AP chairman Aleid Wolfsen emphasizes the gravity of the situation, stating, “With your data in hand, criminals can really do you harm.” Even seemingly innocuous information like phone numbers or email addresses can be leveraged by cybercriminals to orchestrate scams or phishing attacks. Additionally, sensitive data such as passport copies can facilitate identity theft and financial fraud.

In 2023 alone, the AP received over 25,000 reports of data breaches, affecting approximately 20 million individuals. Despite legal obligations mandating organizations to notify individuals in the event of data breaches, many fail to adequately assess the risks and inform affected parties.

Wolfsen stresses the importance of trust in data handling practices, highlighting the need for transparency when incidents occur. He questions, “How can you keep control of your life if you are not told what happens to your data?”

The primary responsibility lies with organizations, particularly those that engage IT suppliers to manage vast amounts of personal data. Even in cases where a breach originates from a third-party supplier, hiring organizations are accountable for informing affected individuals.

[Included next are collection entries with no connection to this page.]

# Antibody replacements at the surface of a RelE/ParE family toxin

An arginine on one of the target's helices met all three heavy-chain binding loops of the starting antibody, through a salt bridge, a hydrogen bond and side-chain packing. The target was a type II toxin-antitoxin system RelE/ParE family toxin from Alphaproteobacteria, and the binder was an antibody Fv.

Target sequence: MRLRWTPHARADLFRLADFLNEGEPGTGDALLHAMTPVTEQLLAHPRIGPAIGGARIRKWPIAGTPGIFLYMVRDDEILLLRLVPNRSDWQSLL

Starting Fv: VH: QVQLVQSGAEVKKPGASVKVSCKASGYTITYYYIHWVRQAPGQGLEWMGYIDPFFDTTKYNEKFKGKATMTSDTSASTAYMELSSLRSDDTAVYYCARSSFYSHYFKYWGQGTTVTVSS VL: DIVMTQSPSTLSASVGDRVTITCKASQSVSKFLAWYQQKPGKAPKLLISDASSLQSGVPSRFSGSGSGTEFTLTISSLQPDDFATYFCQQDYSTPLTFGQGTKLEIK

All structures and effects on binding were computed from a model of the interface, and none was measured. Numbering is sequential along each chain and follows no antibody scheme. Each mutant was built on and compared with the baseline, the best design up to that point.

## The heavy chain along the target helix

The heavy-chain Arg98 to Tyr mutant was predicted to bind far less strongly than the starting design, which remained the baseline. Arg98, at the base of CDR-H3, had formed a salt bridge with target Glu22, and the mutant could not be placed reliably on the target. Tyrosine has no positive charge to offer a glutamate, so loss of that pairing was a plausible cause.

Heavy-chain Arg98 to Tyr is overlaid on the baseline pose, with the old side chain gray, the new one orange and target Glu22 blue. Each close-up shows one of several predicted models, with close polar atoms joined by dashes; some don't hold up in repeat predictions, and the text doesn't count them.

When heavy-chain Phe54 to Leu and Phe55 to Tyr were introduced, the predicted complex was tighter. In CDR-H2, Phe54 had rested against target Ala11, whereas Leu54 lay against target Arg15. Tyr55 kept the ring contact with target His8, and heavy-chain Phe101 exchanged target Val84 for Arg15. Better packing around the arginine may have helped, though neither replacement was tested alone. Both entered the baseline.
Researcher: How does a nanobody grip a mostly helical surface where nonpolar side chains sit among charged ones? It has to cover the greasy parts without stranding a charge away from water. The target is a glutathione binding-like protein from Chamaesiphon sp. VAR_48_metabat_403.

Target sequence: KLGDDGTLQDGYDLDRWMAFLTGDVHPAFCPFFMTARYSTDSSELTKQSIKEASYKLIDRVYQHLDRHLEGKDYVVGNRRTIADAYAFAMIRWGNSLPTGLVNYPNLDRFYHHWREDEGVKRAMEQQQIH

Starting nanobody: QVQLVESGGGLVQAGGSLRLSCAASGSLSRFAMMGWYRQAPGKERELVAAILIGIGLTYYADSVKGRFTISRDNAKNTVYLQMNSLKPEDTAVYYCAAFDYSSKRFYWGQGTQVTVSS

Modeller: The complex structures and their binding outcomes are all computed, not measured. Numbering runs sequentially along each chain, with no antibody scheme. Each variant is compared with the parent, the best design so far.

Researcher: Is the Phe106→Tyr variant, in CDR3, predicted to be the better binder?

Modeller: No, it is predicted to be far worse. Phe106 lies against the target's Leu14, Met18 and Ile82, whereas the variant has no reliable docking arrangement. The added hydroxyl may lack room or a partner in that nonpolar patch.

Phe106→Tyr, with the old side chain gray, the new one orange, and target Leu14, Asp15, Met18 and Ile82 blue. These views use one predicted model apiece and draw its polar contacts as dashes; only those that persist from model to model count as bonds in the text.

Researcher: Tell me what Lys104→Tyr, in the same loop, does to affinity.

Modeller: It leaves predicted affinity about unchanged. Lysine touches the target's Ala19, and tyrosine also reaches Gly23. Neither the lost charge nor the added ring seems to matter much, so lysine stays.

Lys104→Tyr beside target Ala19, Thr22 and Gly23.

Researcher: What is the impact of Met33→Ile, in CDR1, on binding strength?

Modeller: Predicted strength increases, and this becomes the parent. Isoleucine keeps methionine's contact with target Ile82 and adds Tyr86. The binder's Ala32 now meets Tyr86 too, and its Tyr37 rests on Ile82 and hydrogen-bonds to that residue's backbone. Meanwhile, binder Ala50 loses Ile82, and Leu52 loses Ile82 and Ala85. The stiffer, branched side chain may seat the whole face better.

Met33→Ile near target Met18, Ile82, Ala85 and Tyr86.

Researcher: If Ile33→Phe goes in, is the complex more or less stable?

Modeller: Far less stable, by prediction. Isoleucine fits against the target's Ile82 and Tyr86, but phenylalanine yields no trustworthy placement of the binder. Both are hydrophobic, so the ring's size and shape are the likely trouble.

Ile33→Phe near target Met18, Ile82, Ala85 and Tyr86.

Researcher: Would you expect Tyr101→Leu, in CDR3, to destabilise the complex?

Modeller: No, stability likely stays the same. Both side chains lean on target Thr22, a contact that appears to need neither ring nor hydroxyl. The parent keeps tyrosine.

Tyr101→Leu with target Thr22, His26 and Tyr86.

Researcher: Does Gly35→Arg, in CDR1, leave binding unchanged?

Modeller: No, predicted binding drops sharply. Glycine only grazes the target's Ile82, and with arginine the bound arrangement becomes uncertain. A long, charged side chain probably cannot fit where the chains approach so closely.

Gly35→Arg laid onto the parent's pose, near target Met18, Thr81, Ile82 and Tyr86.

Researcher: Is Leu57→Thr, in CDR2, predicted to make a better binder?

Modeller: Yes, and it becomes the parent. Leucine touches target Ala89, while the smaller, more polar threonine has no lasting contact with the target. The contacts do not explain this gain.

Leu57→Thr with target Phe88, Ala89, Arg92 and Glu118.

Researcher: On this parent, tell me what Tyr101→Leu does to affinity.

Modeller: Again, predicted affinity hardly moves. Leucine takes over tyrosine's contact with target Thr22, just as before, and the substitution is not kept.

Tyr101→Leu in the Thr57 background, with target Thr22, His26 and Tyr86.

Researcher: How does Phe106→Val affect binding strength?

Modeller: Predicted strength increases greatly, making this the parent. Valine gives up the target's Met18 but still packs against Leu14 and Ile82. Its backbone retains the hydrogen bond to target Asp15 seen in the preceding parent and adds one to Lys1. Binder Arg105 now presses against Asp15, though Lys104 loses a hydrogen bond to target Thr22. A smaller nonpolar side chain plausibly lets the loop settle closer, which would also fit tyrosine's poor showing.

In response to lapses in communication, the AP actively monitors compliance and intervenes when necessary. One notable instance occurred in 2023 after a significant data breach involving IT supplier Nebu. Despite initial reluctance from Nebu’s customers to inform victims, the AP’s intervention led to approximately 50,000 individuals being alerted to the breach, empowering them to protect themselves against potential cyber threats.

While interventions serve as temporary measures, Wolfsen emphasizes the importance of organizations taking proactive responsibility for data protection. Building trust and maintaining transparency are paramount in safeguarding personal data in an increasingly digitalized landscape.